PROBLEM DETAILS:
Look through the lines below and copy each one that includes "predictions".

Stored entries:
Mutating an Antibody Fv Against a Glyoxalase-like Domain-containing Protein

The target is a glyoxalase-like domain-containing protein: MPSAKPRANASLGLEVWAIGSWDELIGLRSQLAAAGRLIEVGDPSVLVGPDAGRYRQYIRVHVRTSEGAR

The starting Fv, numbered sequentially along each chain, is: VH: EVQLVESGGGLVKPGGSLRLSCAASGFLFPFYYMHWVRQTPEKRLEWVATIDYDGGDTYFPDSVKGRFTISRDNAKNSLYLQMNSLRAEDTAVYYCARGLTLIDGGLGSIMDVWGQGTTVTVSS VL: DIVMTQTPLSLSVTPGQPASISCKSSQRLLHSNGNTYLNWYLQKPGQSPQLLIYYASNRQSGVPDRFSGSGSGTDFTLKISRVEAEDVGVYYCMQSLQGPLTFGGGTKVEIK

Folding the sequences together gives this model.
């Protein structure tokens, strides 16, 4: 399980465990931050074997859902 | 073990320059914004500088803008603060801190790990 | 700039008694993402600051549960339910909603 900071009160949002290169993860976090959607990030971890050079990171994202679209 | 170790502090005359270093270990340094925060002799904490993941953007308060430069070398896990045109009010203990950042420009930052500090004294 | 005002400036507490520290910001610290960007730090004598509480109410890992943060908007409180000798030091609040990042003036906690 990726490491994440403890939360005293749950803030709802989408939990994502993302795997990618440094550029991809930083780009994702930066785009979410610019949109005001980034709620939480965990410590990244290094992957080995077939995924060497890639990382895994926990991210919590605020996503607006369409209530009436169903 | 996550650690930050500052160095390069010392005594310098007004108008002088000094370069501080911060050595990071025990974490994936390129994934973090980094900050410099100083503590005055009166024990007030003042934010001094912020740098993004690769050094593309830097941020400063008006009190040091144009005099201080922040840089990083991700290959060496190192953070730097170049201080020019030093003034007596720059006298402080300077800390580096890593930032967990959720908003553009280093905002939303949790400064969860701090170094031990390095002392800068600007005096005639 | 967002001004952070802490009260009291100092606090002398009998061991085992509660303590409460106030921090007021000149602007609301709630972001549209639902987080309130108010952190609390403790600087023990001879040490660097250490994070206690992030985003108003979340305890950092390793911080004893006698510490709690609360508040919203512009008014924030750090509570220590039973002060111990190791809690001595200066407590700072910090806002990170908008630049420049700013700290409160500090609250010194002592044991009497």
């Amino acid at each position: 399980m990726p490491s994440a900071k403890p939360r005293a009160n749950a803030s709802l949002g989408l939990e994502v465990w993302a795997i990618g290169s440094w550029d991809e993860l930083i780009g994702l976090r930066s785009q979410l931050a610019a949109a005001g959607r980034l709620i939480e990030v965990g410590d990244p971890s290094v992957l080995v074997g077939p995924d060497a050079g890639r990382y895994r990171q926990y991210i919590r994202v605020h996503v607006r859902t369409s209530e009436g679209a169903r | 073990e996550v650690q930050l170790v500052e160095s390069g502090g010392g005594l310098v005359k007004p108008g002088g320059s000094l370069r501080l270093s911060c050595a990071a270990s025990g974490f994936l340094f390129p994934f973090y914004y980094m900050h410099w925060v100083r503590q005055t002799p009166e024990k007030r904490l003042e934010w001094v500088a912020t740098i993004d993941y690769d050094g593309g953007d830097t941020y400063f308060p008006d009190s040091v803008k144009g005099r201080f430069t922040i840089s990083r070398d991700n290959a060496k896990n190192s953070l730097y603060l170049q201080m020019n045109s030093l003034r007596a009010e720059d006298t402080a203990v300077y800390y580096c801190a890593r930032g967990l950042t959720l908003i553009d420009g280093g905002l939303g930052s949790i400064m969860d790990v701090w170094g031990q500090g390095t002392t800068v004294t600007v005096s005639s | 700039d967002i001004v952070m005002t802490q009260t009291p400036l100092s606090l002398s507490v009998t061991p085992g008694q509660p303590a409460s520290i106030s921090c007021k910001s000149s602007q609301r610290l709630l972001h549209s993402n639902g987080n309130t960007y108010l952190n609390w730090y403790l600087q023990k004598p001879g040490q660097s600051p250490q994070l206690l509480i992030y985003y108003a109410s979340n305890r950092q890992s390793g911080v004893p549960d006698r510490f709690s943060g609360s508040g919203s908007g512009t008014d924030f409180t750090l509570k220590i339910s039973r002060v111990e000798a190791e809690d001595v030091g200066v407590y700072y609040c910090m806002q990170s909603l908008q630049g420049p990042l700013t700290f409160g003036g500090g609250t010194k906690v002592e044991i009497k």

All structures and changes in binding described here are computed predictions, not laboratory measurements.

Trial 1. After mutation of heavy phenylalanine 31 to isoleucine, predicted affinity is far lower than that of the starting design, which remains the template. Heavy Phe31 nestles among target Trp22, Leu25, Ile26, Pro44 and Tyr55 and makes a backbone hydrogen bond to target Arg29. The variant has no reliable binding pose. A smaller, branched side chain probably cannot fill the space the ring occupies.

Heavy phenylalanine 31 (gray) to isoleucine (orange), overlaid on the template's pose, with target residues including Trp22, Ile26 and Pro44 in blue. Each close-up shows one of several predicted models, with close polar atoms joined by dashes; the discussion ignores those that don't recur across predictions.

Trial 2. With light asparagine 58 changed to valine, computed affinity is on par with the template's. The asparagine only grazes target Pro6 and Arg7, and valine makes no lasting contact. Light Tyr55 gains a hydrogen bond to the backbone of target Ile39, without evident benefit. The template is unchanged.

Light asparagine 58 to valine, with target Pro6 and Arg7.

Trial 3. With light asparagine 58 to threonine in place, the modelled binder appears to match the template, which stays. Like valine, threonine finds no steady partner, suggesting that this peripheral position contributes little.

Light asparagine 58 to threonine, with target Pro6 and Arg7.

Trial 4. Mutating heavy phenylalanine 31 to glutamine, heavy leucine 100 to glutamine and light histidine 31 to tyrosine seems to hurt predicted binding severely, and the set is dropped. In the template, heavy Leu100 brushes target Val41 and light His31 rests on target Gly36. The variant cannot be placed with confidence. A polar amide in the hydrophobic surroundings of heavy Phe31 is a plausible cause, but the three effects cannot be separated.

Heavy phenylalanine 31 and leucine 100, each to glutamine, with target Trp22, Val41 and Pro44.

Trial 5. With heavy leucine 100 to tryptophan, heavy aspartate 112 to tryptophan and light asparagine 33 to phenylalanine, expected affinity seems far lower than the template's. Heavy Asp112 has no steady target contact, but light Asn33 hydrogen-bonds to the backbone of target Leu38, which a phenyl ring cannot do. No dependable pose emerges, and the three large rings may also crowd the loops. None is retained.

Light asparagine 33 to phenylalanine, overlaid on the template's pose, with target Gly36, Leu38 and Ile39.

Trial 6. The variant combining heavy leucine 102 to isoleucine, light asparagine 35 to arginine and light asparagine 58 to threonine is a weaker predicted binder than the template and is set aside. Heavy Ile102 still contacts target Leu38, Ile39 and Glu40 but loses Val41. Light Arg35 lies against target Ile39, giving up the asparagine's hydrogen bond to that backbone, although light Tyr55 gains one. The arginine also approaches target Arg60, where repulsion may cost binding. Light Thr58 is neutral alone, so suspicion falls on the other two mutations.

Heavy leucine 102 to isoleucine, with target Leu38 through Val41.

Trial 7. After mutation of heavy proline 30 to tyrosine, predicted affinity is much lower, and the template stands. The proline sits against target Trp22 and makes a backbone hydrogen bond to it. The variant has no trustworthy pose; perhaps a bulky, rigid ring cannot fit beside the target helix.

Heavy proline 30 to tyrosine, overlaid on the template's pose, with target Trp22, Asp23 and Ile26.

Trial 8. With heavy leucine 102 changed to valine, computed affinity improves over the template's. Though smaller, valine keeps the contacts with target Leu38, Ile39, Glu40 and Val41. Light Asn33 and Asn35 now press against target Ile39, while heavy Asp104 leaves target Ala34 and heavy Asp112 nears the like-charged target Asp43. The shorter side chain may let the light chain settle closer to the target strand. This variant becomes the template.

COMPLETED TASK:
All structures and changes in binding described here are computed predictions, not laboratory measurements.
Heavy phenylalanine 31 (gray) to isoleucine (orange), overlaid on the template's pose, with target residues including Trp22, Ile26 and Pro44 in blue. Each close-up shows one of several predicted models, with close polar atoms joined by dashes; the discussion ignores those that don't recur across predictions.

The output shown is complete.